What the task requires:
Write out everything in the records exactly, apart from the pictures.

Data to process:
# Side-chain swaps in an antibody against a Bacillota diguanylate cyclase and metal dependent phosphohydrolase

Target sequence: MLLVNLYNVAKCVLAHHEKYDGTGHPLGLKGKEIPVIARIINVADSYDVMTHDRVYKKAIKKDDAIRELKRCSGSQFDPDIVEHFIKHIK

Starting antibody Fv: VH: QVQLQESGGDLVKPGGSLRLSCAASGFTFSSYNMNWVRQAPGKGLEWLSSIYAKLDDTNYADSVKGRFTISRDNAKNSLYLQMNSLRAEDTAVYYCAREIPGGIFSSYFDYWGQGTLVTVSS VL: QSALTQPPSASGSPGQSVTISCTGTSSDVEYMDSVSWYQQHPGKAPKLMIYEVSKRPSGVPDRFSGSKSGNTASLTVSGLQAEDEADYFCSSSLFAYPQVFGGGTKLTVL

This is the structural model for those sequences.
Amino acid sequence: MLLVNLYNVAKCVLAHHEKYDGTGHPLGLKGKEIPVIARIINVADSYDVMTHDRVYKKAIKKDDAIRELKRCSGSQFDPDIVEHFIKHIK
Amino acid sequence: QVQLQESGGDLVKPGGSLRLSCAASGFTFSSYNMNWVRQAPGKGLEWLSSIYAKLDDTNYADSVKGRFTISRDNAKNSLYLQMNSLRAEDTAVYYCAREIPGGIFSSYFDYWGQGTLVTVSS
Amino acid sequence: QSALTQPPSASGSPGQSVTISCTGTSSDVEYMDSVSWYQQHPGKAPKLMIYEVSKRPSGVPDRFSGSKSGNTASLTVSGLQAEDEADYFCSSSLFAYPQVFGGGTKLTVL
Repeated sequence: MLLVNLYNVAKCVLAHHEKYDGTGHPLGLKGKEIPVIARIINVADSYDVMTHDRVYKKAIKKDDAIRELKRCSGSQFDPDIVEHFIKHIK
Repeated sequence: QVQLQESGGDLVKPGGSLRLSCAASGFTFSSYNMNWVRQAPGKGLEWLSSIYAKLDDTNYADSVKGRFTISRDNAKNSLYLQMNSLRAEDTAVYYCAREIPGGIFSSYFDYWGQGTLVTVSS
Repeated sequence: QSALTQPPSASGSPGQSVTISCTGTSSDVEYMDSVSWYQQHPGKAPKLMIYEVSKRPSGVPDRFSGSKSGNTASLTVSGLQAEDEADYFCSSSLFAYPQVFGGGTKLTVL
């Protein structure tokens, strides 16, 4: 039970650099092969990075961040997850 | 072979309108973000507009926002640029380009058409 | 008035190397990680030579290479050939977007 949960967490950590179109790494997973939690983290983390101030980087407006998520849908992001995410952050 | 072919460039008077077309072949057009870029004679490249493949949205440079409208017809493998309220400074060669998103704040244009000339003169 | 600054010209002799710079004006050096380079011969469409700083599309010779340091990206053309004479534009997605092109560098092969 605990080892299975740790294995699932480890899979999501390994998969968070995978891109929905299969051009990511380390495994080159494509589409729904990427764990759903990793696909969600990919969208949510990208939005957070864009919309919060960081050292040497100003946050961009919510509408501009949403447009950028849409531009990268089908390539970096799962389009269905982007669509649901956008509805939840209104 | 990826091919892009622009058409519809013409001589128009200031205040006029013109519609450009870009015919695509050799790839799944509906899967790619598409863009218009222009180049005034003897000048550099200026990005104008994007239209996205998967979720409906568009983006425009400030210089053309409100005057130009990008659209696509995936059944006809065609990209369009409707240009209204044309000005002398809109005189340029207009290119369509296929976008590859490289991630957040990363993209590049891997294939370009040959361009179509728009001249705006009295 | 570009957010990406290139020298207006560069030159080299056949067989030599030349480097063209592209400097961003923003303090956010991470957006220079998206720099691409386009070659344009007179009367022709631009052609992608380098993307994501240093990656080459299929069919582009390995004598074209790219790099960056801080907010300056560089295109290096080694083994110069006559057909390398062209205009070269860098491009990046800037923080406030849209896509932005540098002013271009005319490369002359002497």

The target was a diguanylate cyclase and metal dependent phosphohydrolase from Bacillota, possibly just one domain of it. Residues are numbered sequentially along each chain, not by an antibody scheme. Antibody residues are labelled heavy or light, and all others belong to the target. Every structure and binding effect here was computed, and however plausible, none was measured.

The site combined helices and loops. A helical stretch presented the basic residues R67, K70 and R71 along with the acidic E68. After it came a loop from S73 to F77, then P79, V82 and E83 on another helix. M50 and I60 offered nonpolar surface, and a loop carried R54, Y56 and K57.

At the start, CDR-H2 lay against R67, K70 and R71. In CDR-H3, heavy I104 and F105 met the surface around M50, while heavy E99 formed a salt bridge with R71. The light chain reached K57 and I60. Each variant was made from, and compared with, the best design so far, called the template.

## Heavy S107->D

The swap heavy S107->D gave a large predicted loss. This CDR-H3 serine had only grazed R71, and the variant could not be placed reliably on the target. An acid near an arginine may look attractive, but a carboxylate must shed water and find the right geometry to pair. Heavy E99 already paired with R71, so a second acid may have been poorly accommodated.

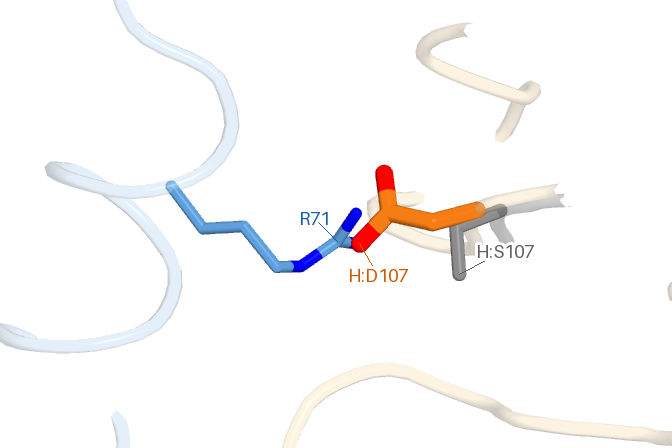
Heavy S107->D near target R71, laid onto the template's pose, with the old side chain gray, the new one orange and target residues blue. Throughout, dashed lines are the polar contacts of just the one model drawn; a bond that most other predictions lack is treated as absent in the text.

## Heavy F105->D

Task answer:
# Side-chain swaps in an antibody against a Bacillota diguanylate cyclase and metal dependent phosphohydrolase

Target sequence: MLLVNLYNVAKCVLAHHEKYDGTGHPLGLKGKEIPVIARIINVADSYDVMTHDRVYKKAIKKDDAIRELKRCSGSQFDPDIVEHFIKHIK

Starting antibody Fv: VH: QVQLQESGGDLVKPGGSLRLSCAASGFTFSSYNMNWVRQAPGKGLEWLSSIYAKLDDTNYADSVKGRFTISRDNAKNSLYLQMNSLRAEDTAVYYCAREIPGGIFSSYFDYWGQGTLVTVSS VL: QSALTQPPSASGSPGQSVTISCTGTSSDVEYMDSVSWYQQHPGKAPKLMIYEVSKRPSGVPDRFSGSKSGNTASLTVSGLQAEDEADYFCSSSLFAYPQVFGGGTKLTVL

This is the structural model for those sequences.
Amino acid sequence: MLLVNLYNVAKCVLAHHEKYDGTGHPLGLKGKEIPVIARIINVADSYDVMTHDRVYKKAIKKDDAIRELKRCSGSQFDPDIVEHFIKHIK
Amino acid sequence: QVQLQESGGDLVKPGGSLRLSCAASGFTFSSYNMNWVRQAPGKGLEWLSSIYAKLDDTNYADSVKGRFTISRDNAKNSLYLQMNSLRAEDTAVYYCAREIPGGIFSSYFDYWGQGTLVTVSS
Amino acid sequence: QSALTQPPSASGSPGQSVTISCTGTSSDVEYMDSVSWYQQHPGKAPKLMIYEVSKRPSGVPDRFSGSKSGNTASLTVSGLQAEDEADYFCSSSLFAYPQVFGGGTKLTVL
Repeated sequence: MLLVNLYNVAKCVLAHHEKYDGTGHPLGLKGKEIPVIARIINVADSYDVMTHDRVYKKAIKKDDAIRELKRCSGSQFDPDIVEHFIKHIK
Repeated sequence: QVQLQESGGDLVKPGGSLRLSCAASGFTFSSYNMNWVRQAPGKGLEWLSSIYAKLDDTNYADSVKGRFTISRDNAKNSLYLQMNSLRAEDTAVYYCAREIPGGIFSSYFDYWGQGTLVTVSS
Repeated sequence: QSALTQPPSASGSPGQSVTISCTGTSSDVEYMDSVSWYQQHPGKAPKLMIYEVSKRPSGVPDRFSGSKSGNTASLTVSGLQAEDEADYFCSSSLFAYPQVFGGGTKLTVL
């Protein structure tokens, strides 16, 4: 039970650099092969990075961040997850 | 072979309108973000507009926002640029380009058409 | 008035190397990680030579290479050939977007 949960967490950590179109790494997973939690983290983390101030980087407006998520849908992001995410952050 | 072919460039008077077309072949057009870029004679490249493949949205440079409208017809493998309220400074060669998103704040244009000339003169 | 600054010209002799710079004006050096380079011969469409700083599309010779340091990206053309004479534009997605092109560098092969 605990080892299975740790294995699932480890899979999501390994998969968070995978891109929905299969051009990511380390495994080159494509589409729904990427764990759903990793696909969600990919969208949510990208939005957070864009919309919060960081050292040497100003946050961009919510509408501009949403447009950028849409531009990268089908390539970096799962389009269905982007669509649901956008509805939840209104 | 990826091919892009622009058409519809013409001589128009200031205040006029013109519609450009870009015919695509050799790839799944509906899967790619598409863009218009222009180049005034003897000048550099200026990005104008994007239209996205998967979720409906568009983006425009400030210089053309409100005057130009990008659209696509995936059944006809065609990209369009409707240009209204044309000005002398809109005189340029207009290119369509296929976008590859490289991630957040990363993209590049891997294939370009040959361009179509728009001249705006009295 | 570009957010990406290139020298207006560069030159080299056949067989030599030349480097063209592209400097961003923003303090956010991470957006220079998206720099691409386009070659344009007179009367022709631009052609992608380098993307994501240093990656080459299929069919582009390995004598074209790219790099960056801080907010300056560089295109290096080694083994110069006559057909390398062209205009070269860098491009990046800037923080406030849209896509932005540098002013271009005319490369002359002497």

The target was a diguanylate cyclase and metal dependent phosphohydrolase from Bacillota, possibly just one domain of it. Residues are numbered sequentially along each chain, not by an antibody scheme. Antibody residues are labelled heavy or light, and all others belong to the target. Every structure and binding effect here was computed, and however plausible, none was measured.

The site combined helices and loops. A helical stretch presented the basic residues R67, K70 and R71 along with the acidic E68. After it came a loop from S73 to F77, then P79, V82 and E83 on another helix. M50 and I60 offered nonpolar surface, and a loop carried R54, Y56 and K57.

At the start, CDR-H2 lay against R67, K70 and R71. In CDR-H3, heavy I104 and F105 met the surface around M50, while heavy E99 formed a salt bridge with R71. The light chain reached K57 and I60. Each variant was made from, and compared with, the best design so far, called the template.

## Heavy S107->D

The swap heavy S107->D gave a large predicted loss. This CDR-H3 serine had only grazed R71, and the variant could not be placed reliably on the target. An acid near an arginine may look attractive, but a carboxylate must shed water and find the right geometry to pair. Heavy E99 already paired with R71, so a second acid may have been poorly accommodated.

Heavy S107->D near target R71, laid onto the template's pose, with the old side chain gray, the new one orange and target residues blue. Throughout, dashed lines are the polar contacts of just the one model drawn; a bond that most other predictions lack is treated as absent in the text.

## Heavy F105->D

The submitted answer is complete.